A Pythagorean triple is a set of three positive integers (a, b, c) where the sum of the squares of the first two numbers equals the square of the third number: $$ a^2 + b^2 = c^2 $$

In other words, these three positive integers satisfy the Pythagorean theorem.

According to the Pythagorean theorem, in a right triangle, the square of the length of the hypotenuse (the side opposite the right angle) is equal to the sum of the squares of the lengths of the other two sides.

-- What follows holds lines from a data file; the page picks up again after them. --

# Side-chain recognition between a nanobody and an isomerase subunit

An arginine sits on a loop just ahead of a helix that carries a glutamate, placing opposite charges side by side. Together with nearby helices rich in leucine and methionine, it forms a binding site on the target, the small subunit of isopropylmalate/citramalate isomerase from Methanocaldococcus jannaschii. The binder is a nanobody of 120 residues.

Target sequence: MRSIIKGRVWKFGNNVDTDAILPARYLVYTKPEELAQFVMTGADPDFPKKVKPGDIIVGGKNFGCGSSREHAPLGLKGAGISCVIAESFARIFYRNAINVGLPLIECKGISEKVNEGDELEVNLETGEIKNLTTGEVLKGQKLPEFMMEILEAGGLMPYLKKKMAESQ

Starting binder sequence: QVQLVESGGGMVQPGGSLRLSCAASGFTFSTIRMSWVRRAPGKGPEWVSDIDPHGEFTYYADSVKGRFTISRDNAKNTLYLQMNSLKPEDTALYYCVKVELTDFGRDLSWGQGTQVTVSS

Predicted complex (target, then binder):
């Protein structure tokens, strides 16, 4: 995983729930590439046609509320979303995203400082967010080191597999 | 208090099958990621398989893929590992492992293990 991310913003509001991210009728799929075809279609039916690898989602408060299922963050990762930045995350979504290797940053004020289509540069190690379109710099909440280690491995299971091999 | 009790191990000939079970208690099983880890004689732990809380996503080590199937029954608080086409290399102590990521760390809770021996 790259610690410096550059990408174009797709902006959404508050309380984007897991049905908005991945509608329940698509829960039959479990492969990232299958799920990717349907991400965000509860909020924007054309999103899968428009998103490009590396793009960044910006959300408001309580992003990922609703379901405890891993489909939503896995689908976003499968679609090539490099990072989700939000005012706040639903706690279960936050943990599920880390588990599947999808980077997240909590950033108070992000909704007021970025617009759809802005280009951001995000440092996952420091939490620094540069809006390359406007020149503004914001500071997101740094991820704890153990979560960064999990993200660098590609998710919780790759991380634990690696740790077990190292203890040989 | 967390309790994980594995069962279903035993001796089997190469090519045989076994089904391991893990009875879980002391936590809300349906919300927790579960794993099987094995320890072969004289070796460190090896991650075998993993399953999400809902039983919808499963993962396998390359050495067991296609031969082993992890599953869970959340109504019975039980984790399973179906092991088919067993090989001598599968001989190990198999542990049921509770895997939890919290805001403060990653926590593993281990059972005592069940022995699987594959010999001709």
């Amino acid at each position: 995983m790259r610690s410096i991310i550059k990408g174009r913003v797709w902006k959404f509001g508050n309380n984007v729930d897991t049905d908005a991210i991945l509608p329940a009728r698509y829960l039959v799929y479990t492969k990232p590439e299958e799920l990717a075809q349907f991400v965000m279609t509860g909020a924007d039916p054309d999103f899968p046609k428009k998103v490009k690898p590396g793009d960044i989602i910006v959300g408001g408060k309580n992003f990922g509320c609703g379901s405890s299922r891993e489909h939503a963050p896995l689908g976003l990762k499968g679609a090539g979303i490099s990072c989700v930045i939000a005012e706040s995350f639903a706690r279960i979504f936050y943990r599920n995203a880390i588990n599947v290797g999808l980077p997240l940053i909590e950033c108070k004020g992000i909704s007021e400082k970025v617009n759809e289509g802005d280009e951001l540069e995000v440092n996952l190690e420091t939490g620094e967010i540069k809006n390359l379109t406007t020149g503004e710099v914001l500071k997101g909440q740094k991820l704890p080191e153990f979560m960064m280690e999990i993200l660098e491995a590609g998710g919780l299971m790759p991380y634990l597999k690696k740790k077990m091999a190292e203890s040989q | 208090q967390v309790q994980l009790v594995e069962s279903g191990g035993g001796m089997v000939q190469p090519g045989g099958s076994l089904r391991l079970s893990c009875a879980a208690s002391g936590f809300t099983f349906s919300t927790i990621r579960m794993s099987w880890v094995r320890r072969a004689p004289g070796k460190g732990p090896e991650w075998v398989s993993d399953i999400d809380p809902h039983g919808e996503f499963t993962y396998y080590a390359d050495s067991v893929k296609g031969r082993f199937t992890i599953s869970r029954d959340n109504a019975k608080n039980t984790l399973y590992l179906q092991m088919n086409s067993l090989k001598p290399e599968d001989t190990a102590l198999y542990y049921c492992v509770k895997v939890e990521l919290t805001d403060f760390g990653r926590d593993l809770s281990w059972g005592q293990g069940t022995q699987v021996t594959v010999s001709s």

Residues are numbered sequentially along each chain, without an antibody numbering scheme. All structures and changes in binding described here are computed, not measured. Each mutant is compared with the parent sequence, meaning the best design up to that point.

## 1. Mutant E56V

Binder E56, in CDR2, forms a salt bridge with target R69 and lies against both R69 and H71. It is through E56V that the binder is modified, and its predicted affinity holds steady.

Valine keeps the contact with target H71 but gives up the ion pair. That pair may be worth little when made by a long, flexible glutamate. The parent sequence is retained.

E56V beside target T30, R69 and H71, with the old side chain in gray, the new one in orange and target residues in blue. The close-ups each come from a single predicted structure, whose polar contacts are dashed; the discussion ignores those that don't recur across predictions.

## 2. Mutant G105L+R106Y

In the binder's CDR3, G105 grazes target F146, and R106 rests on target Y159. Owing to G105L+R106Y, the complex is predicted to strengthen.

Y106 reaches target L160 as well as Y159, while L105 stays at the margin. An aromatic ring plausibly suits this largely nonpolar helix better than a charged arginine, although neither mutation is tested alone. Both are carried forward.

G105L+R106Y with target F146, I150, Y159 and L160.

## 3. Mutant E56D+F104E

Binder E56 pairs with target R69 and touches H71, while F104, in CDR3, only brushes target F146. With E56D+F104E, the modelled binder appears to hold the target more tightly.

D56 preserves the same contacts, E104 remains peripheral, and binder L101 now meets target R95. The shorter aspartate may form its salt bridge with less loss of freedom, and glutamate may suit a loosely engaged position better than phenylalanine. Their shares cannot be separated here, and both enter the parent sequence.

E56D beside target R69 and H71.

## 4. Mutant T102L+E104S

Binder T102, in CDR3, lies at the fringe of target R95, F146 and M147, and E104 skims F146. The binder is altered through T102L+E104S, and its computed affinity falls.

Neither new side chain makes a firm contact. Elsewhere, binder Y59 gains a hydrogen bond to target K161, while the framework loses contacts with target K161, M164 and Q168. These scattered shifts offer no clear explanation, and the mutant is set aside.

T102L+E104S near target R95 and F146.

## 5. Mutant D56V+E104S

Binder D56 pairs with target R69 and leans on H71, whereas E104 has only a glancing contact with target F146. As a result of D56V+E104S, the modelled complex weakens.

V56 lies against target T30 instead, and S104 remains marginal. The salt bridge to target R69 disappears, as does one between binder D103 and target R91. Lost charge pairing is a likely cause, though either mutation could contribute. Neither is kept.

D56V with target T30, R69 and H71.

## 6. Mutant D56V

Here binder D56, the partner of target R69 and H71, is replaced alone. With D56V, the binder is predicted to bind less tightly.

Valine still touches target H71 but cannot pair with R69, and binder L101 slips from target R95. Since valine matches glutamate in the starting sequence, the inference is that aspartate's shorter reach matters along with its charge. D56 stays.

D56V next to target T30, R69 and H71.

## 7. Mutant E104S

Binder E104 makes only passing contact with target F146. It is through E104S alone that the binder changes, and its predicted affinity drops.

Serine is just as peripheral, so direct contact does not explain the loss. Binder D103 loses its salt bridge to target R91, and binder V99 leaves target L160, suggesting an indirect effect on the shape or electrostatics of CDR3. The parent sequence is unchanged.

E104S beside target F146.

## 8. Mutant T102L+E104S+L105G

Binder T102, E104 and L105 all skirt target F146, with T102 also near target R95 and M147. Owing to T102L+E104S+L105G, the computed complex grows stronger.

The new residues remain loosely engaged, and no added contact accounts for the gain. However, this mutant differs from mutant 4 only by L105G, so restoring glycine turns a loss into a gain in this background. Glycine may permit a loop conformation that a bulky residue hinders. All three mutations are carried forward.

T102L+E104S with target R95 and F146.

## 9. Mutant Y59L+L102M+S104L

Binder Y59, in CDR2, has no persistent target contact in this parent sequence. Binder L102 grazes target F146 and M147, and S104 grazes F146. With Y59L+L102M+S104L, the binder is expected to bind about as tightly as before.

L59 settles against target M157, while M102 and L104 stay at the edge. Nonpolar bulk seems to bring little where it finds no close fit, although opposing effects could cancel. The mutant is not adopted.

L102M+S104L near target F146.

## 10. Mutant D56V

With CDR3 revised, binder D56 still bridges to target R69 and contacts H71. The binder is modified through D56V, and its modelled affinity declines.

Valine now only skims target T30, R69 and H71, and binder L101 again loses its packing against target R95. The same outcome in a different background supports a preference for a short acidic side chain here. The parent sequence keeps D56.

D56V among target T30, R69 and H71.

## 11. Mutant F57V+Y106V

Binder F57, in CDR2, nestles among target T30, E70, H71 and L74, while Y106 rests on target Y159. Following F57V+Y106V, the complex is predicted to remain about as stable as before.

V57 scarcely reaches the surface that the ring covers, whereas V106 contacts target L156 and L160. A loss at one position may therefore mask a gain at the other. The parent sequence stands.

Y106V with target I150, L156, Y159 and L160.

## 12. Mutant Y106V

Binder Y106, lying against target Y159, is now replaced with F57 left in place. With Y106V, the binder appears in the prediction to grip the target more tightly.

So, if c is the length of the hypotenuse and a and b are the lengths of the legs of the right triangle, then the sum of the squares of the legs is equal to the square of the hypotenuse:

$$ a^2 + b^2 = c^2. $$

For example, the set of numbers (3, 4, 5) forms a Pythagorean triple because:

$$ 3^2 + 4^2 = 5^2 $$

$$ 9 + 16 = 25 $$

$$ 25 = 25 $$

Another example of a Pythagorean triple is (5, 12, 13)

$$ 5^2 + 12^2 = 13^2 $$

$$ 25 + 144 = 169 $$

$$ 169 = 169 $$

Yet another Pythagorean triple is (8, 15, 17)

$$ 8^2 + 15^2 = 17^2 $$

$$ 64 + 225 = 289 $$

$$ 289 = 289 $$

The set (7, 24, 25) is also a Pythagorean triple

$$ 7^2 + 24^2 = 25^2 $$

$$ 49 + 576 = 625 $$

$$ 625 = 625 $$

Pythagorean triples have been known since ancient times and are studied in number theory and geometry.